Let’s say I have a type, it looks a bit like this:

#[derive(Default)]
struct MyMapping;
impl Mapping for MyMapping {
    fn data_type() -> &'static str { "type" }
}

And now let’s say I have another type that takes this as a generic parameter:

#[derive(Default)]
MyType<M: Mapping> {
    field: String,
    phantom: PhantomData<M>
}

Putting them together I might have:

let mytype = MyType::<MyMapping>::default();

What I’d like to know is what does mytype look like at runtime? Does it lumber around with an instance of MyMapping? Or is there something else going on because there are no fields or non-static methods on MyMapping?

Basically I’d like to know what kind of memory overhead I’m introducing by carrying around the generic parameter.

Sorry if I can’t articulate my question very well :slight_smile:


#2

Generic parameters have no runtime overhead in and of themselves. An instance of MyType<anything> contains a String, and nothing else; since it doesn’t contain a field of type M, the fields of MyMapping are immaterial.

Even if you did have a field of type M in MyType, it would still not add any bytes because MyMapping is a zero-sized type. If you added a field of type usize to MyMapping and added a field of type M or MyMapping to MyType, then an instance of MyType would have the usize field.


#3

As @sorear wrote, there is no runtime overhead. The PhantomData<M> is only relevant at compile time. To confirm, you can check the runtime size of a type like this:

println!("MyMapping: {}", mem::size_of::<MyMapping>());
println!("String: {}", mem::size_of::<String>());
println!("MyType<MyMapping>: {}", mem::size_of::<MyType<MyMapping>>());
MyMapping: 0
String: 24
MyType<MyMapping>: 24

Rust Playground link


#4

The Rustonomicon discusses zero-sized types and PhantomData.


#5

Thanks! I was hoping that was the case. I might have to have a poke through mem, I thought it was just for unsafe stuff so have avoided it so far.


#6

mem contains the safe functions swap and replace that are oh so useful.


#7

Note that even through the generic parameters, phantom fields and fields of Zero-Sized-Types do not introduce runtime overhead you cannot know how your type looks like at runtime as long as it is not repr(C).
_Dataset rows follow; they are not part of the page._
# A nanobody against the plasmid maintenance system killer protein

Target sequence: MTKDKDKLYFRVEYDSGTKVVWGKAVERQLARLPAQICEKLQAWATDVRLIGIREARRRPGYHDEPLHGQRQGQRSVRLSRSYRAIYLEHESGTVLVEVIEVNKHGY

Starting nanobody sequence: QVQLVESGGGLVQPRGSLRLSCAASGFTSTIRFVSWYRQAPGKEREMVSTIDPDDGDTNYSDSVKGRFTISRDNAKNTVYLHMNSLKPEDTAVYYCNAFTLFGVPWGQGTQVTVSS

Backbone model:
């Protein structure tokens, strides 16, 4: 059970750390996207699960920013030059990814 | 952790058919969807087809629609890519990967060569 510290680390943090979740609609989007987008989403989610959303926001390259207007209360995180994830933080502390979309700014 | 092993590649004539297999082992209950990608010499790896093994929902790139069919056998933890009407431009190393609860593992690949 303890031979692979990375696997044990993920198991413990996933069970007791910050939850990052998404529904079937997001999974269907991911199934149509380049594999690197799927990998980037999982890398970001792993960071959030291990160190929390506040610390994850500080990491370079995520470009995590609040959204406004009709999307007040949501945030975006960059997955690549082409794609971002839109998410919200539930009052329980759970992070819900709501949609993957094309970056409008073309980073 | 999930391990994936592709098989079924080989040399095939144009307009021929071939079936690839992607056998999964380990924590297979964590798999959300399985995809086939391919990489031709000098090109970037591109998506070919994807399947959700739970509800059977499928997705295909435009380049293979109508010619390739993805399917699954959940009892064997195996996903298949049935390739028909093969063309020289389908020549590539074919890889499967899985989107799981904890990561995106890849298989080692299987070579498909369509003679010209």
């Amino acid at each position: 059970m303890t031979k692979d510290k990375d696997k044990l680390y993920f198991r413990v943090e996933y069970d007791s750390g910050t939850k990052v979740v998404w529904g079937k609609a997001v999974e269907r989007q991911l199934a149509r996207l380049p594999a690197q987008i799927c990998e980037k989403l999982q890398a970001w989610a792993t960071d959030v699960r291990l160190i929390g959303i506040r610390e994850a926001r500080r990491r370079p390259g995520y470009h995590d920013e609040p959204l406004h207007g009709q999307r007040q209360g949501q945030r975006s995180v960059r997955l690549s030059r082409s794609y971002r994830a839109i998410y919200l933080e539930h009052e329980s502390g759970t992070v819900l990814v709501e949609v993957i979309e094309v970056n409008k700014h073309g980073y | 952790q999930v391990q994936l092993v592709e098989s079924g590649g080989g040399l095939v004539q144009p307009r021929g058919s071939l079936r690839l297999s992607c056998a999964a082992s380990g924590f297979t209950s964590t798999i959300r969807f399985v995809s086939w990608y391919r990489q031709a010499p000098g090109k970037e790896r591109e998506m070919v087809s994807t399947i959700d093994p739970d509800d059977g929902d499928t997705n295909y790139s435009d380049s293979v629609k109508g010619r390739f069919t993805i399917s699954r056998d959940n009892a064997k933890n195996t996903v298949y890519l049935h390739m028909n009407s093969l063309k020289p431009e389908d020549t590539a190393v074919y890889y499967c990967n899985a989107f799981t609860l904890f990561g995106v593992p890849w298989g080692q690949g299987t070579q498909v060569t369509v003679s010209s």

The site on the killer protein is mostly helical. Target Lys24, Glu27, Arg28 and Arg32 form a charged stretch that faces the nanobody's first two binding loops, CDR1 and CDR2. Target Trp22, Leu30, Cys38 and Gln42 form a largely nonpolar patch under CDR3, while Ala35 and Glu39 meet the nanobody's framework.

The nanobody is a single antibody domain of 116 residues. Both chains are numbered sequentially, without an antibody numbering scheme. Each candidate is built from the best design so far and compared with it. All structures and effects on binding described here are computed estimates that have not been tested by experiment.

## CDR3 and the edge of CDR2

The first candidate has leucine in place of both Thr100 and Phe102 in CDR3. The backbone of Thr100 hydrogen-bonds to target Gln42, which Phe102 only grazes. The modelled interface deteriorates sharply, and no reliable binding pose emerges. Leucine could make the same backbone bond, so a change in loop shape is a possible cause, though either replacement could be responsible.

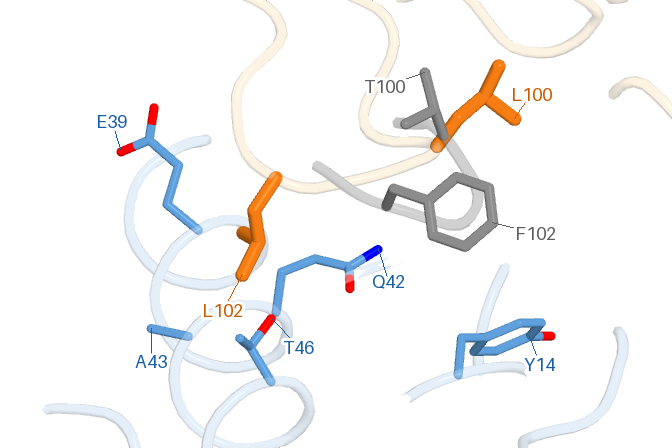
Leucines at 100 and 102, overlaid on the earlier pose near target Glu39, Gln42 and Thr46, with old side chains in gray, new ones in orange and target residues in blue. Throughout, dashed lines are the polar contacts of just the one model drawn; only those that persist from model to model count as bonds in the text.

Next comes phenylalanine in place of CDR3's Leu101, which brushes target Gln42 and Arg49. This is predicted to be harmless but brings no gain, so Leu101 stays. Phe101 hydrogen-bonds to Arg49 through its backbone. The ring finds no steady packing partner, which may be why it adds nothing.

This is because the memory layout of rust types is not specified, yes it is unlikely that the layout is any different than that of String in your case but the compiler is free to insert any kind of padding if it want to.
(And change it’s behaviour in this regret with any version, because the rust-ABI is, I think, not stabilized.)

So if you want to do any assumptions about the layout of a struct a runtime it is necessary to use #[repr(C)] struct ... witch will then use a C-compatible memory layout.